Dawson City, formerly populated by the aboriginal First Nations people, was established in 1896 with the advent of the Klondike Gold Rush. The town became the end of the road for silent film prints during the 1910s and 1920s. Its remote location made shipping them back to the United States prohibitively expensive, and thousands of films made from highly flammable nitrate stock were either burned — deliberately or accidentally — or dumped into the Yukon River.
Fortunately for future generations, hundreds of 35mm films ended up as landfill when locals filled up a swimming pool and converted it into an ice-skating rink. In 1978, work crews discovered the films, many of which were remarkably well preserved having essentially been sealed in permafrost.
Morrison uses much of that footage as the basis for a film that encompasses many themes. He tells the story of the films' discovery and preservation, which were largely due to the efforts of Yukon historians Michael Gates and Kathy Jones-Gates. He also addresses the history of film itself and the story of the town that fell on hard times once the Gold Rush petered out.

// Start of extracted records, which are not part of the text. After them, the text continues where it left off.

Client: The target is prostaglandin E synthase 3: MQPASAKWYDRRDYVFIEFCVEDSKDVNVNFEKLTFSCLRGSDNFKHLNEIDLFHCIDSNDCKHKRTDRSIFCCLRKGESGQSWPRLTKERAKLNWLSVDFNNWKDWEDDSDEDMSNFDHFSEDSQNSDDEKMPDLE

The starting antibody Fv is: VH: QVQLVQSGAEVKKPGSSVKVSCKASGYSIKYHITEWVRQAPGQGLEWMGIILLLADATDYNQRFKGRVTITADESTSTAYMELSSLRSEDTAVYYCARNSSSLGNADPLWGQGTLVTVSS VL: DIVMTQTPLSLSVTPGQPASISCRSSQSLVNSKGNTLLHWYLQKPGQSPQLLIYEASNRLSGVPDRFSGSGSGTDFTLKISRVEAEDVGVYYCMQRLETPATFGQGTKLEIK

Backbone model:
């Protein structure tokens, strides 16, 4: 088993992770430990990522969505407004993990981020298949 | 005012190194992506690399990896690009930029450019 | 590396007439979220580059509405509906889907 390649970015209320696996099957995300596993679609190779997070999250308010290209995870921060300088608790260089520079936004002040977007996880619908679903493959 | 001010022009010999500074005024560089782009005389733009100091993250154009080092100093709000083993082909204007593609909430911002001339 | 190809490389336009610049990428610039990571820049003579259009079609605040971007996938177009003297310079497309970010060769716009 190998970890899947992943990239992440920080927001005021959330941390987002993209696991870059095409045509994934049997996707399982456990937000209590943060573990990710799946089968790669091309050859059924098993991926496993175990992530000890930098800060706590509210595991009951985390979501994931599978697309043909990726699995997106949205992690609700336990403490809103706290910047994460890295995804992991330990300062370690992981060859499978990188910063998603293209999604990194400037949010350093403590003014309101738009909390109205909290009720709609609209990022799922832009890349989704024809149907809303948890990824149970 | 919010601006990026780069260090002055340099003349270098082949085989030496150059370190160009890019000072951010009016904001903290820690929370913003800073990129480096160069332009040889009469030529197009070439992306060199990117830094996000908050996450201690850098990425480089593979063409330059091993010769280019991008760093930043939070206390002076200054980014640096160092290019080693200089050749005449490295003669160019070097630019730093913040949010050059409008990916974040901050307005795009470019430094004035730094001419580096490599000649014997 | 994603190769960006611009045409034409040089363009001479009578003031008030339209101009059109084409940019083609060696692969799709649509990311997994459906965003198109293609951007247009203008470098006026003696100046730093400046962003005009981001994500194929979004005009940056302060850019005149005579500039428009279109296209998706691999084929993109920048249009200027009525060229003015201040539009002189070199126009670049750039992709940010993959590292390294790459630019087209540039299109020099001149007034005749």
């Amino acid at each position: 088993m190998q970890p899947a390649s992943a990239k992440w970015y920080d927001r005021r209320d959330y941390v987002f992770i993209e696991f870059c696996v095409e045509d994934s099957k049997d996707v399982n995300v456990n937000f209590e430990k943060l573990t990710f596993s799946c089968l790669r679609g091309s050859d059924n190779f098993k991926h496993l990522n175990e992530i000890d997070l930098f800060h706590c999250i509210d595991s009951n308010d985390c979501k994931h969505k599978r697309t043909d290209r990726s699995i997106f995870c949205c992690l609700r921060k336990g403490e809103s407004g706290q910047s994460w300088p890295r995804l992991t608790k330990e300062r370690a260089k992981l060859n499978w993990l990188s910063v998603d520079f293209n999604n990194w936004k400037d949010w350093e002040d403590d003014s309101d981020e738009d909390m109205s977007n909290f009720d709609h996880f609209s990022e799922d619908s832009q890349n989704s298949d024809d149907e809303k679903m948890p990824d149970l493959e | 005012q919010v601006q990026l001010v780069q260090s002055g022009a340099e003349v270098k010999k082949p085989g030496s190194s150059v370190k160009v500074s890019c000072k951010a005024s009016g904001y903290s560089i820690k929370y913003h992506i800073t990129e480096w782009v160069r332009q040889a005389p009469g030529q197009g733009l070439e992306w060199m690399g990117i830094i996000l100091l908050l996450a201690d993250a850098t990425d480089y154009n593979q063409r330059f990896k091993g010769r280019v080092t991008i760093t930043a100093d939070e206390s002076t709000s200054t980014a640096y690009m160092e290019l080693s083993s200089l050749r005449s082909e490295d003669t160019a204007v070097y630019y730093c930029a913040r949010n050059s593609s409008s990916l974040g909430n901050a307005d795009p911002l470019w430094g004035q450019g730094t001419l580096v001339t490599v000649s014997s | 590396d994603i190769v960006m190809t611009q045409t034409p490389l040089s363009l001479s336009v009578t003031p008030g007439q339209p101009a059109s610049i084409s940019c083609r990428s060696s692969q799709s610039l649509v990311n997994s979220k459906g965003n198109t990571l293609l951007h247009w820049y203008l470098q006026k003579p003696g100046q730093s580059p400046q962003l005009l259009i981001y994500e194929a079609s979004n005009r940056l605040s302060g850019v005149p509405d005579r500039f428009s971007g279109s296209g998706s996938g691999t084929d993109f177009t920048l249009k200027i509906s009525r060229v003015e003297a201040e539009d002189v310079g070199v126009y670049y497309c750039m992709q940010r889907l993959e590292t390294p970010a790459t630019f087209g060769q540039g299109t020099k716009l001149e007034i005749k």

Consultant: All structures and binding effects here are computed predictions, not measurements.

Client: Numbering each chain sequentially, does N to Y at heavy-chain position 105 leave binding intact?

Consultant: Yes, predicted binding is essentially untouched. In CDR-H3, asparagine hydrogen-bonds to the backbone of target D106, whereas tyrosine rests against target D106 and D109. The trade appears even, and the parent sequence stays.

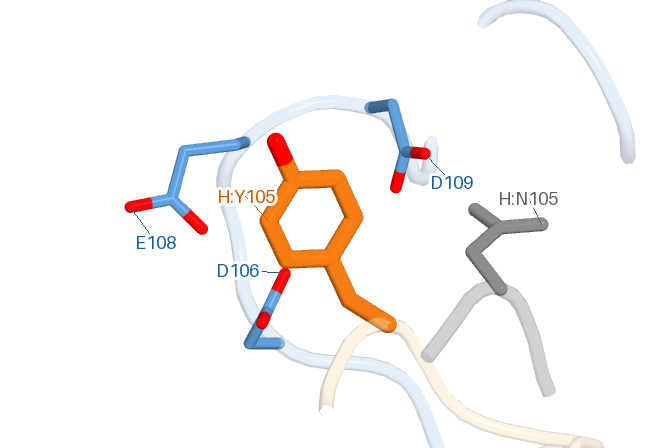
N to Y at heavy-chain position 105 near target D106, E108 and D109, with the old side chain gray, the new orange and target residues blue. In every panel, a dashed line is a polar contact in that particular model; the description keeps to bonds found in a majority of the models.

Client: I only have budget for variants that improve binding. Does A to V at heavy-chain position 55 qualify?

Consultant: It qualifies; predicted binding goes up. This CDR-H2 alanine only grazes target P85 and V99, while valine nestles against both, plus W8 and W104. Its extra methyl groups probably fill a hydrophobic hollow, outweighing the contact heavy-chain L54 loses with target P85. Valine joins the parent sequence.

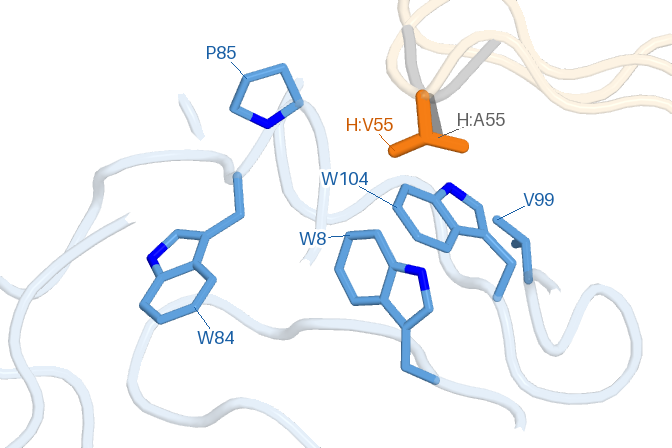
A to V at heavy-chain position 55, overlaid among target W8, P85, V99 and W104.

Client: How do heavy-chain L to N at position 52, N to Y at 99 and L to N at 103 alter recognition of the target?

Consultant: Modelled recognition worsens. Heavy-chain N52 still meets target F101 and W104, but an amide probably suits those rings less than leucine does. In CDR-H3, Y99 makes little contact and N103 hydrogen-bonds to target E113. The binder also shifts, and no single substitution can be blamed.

But it's the flickering silent footage that gives Dawson City: Frozen Time its haunting qualities. Some of it is in pristine condition and some of it, like the footage in Decasia, is in various states of decay. Whether it features long-forgotten performers; silent screen stars like Charlie Chaplin, Fatty Arbuckle, and William Desmond Taylor; or fascinating historical figures and events such as the infamously fixed 1919 World Series, the rescued footage proves consistently fascinating. And while Alex Somers' accompanying score is overbearing at times (Michael Gordon's music for Decasia was much less intrusive), it effectively sets an elegiac mood.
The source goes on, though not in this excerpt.